*** Opening Task inputs ***

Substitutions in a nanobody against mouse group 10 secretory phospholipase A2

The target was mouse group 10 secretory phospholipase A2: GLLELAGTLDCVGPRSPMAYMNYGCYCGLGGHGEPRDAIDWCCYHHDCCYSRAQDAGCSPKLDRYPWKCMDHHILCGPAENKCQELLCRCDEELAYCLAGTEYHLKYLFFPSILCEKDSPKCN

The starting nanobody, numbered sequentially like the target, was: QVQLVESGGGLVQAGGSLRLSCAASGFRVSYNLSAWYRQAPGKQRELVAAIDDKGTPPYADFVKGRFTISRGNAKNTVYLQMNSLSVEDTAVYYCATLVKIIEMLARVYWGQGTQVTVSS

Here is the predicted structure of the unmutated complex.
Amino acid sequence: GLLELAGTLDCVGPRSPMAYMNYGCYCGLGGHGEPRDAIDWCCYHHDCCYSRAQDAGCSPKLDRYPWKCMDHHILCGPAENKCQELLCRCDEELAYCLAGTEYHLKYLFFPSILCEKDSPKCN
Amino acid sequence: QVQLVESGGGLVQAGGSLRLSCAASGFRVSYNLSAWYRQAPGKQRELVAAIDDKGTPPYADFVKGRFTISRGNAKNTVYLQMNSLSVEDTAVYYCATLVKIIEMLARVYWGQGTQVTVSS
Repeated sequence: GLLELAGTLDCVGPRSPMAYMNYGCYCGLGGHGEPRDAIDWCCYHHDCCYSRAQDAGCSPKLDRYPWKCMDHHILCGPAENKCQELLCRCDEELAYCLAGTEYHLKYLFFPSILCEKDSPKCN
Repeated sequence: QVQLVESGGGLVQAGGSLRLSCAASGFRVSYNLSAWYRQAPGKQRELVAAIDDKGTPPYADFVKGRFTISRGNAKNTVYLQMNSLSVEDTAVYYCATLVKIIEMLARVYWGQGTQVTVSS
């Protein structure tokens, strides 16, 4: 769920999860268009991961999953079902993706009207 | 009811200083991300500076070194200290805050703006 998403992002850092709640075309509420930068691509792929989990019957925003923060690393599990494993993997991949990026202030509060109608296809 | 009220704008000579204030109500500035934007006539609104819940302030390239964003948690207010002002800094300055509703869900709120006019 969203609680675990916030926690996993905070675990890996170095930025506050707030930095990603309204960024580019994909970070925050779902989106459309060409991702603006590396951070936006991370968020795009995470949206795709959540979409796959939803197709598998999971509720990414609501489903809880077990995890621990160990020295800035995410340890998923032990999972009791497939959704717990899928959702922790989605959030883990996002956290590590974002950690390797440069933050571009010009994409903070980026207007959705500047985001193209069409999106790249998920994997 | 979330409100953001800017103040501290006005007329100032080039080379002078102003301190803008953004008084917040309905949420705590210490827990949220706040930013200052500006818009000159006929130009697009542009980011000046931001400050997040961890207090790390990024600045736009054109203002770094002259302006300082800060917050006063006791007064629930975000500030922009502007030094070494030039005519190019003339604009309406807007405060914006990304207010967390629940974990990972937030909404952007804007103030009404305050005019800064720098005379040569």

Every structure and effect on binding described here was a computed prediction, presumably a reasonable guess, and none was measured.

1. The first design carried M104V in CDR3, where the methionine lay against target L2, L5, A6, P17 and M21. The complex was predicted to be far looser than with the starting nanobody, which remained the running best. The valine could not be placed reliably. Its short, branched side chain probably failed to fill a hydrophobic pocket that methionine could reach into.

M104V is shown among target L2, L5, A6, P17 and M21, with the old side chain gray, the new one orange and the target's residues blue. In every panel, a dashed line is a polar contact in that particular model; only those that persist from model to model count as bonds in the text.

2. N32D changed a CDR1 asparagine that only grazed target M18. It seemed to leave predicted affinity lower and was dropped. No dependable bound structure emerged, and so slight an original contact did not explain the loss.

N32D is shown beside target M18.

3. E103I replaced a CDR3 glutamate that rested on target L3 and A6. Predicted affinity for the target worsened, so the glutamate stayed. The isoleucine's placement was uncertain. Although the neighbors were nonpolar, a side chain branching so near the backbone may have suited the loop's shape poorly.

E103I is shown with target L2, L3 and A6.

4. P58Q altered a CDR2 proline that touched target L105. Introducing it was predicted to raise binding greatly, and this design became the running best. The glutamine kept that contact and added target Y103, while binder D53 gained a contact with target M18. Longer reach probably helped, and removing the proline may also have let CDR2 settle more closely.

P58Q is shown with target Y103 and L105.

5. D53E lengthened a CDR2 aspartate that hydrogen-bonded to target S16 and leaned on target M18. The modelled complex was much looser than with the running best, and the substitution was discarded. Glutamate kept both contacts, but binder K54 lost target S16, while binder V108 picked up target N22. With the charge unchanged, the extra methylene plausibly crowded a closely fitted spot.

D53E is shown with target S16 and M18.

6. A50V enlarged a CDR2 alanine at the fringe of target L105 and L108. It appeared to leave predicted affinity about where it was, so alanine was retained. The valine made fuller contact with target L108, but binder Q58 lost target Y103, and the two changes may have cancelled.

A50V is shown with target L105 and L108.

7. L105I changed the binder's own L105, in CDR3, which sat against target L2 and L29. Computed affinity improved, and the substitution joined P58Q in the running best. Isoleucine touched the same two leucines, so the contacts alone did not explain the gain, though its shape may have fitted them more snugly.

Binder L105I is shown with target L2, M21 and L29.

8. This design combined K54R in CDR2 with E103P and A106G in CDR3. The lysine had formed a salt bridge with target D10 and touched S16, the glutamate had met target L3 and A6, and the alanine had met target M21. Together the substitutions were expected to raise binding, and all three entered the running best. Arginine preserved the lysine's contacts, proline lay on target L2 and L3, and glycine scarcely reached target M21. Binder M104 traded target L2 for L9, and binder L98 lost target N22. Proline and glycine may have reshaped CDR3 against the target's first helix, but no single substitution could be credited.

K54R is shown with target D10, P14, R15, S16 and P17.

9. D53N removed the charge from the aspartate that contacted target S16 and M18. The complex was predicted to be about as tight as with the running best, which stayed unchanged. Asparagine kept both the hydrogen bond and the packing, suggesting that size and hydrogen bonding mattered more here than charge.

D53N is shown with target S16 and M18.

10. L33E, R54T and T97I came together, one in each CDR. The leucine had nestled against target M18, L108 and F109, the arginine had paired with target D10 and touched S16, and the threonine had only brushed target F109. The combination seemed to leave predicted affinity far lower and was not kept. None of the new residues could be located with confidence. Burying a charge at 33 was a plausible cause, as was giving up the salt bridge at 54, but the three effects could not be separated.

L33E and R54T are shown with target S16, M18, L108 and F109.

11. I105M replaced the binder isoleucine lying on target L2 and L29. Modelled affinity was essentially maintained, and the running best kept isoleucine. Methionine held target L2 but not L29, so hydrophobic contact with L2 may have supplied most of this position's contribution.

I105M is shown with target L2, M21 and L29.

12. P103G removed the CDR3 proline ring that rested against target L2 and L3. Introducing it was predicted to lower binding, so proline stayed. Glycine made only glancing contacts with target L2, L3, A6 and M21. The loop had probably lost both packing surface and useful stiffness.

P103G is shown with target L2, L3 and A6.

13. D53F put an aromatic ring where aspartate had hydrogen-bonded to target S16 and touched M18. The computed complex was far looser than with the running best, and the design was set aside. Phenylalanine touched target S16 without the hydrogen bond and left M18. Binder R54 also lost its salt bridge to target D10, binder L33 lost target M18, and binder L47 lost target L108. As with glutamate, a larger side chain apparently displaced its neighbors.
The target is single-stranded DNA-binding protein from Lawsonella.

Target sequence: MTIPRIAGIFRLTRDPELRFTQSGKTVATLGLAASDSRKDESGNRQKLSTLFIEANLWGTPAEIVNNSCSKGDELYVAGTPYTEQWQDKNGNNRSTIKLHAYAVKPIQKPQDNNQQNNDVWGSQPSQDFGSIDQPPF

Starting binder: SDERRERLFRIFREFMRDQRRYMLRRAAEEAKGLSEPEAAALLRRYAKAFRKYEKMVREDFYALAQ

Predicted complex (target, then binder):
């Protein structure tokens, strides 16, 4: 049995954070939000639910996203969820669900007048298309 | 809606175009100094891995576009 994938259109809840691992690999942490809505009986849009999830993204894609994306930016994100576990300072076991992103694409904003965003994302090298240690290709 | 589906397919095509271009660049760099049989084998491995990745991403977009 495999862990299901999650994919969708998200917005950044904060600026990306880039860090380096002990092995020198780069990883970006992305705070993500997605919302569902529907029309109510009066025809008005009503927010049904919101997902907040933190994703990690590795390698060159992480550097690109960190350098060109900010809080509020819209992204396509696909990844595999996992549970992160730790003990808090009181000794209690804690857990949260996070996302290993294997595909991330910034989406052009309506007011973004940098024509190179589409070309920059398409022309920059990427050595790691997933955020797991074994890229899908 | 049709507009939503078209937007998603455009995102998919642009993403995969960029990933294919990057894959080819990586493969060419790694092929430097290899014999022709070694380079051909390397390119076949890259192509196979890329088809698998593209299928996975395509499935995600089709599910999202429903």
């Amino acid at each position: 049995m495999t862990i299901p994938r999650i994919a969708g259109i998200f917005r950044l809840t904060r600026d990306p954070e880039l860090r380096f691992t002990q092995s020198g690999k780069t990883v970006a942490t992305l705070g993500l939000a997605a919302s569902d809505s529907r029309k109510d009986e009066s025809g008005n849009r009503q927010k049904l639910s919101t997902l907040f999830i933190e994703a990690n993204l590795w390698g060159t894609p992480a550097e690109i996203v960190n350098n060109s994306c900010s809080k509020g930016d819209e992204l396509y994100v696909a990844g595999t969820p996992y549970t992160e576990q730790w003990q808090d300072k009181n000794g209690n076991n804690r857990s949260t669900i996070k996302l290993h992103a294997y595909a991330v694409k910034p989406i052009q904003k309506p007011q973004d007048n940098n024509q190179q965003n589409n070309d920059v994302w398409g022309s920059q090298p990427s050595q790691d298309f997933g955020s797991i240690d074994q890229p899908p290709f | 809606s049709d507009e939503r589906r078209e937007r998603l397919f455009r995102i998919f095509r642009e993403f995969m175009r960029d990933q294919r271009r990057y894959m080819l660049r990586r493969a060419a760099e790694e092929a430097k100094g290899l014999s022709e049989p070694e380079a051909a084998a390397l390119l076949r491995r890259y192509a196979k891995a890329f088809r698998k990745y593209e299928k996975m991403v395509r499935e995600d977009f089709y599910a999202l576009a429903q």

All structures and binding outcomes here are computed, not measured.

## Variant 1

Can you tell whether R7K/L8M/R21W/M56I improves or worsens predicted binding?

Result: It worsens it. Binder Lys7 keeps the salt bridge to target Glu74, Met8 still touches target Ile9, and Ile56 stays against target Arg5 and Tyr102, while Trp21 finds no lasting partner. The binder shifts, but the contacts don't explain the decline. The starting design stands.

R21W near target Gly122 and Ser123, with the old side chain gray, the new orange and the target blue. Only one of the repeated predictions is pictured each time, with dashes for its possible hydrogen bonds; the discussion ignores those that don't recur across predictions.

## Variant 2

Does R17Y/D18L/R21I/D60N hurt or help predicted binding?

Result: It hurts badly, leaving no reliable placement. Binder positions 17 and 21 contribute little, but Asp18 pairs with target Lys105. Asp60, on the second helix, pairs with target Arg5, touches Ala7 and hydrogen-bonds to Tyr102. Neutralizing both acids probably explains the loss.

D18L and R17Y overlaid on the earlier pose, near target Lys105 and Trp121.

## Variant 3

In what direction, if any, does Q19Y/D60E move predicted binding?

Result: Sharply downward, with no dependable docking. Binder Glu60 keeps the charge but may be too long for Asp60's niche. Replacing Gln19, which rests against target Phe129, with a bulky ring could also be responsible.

*** Closing Task inputs ***

▶ [What the exercise asks] Your answer should be a single number, namely how many lines of the data above hold "three".

▶ [Response] 2